* Aim of the task *
Entries follow. Give back exactly the lines starting at the one containing "The binder is" and ending at the one containing "Computed backbone of", and no other lines.

* Working data *

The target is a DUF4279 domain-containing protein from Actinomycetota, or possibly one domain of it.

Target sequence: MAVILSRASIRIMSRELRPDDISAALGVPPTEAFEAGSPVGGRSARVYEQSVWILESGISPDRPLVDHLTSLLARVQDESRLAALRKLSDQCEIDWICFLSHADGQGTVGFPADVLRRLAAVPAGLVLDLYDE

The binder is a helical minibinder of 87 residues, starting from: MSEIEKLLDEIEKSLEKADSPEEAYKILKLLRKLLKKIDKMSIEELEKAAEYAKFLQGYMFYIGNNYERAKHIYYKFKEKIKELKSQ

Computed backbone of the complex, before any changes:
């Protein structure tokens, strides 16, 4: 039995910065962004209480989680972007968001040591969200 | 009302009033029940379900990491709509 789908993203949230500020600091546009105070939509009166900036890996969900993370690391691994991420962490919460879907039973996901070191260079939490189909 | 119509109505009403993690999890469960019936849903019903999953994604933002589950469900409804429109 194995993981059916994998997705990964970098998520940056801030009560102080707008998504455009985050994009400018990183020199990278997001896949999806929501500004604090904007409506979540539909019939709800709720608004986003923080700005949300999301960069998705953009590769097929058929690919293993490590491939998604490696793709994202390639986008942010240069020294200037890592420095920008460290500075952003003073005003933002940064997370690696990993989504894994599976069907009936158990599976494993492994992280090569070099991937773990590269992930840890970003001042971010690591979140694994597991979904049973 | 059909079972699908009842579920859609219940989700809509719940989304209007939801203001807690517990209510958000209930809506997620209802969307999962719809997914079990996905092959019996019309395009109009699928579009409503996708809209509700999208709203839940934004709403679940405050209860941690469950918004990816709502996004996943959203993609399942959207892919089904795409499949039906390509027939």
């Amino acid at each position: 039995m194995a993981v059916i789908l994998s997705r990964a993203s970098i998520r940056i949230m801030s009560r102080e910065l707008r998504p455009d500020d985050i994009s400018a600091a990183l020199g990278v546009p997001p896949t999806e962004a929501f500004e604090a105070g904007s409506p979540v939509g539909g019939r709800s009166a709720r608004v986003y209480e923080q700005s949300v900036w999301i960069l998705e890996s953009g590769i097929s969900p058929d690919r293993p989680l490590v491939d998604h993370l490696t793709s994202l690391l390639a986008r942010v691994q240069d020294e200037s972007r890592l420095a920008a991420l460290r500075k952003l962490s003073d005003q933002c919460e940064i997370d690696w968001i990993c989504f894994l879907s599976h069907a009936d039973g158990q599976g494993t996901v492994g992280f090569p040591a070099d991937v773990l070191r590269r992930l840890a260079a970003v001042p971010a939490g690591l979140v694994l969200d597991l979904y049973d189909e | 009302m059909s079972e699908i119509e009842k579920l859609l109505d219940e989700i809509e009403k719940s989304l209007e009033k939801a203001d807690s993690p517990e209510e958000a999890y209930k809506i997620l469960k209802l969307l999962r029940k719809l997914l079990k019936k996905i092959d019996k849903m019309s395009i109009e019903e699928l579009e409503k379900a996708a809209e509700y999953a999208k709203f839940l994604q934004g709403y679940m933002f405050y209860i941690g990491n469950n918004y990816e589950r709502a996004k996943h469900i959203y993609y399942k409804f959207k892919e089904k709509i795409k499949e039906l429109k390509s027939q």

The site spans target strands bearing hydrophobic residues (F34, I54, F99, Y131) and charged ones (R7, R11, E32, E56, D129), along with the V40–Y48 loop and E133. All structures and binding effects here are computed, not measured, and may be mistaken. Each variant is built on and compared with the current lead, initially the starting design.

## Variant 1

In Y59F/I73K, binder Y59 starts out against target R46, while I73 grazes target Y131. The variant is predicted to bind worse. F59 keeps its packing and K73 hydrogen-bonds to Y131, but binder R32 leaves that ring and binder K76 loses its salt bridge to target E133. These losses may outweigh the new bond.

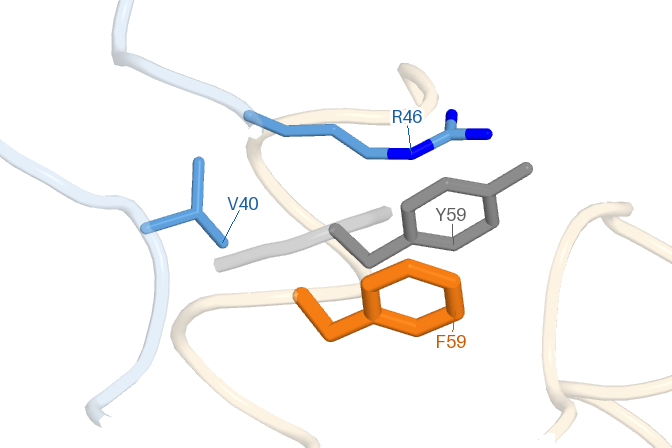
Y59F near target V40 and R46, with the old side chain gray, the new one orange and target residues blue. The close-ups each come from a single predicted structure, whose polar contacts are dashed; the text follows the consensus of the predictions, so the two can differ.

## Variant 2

* Reply to the task *
The binder is a helical minibinder of 87 residues, starting from: MSEIEKLLDEIEKSLEKADSPEEAYKILKLLRKLLKKIDKMSIEELEKAAEYAKFLQGYMFYIGNNYERAKHIYYKFKEKIKELKSQ

Computed backbone of the complex, before any changes:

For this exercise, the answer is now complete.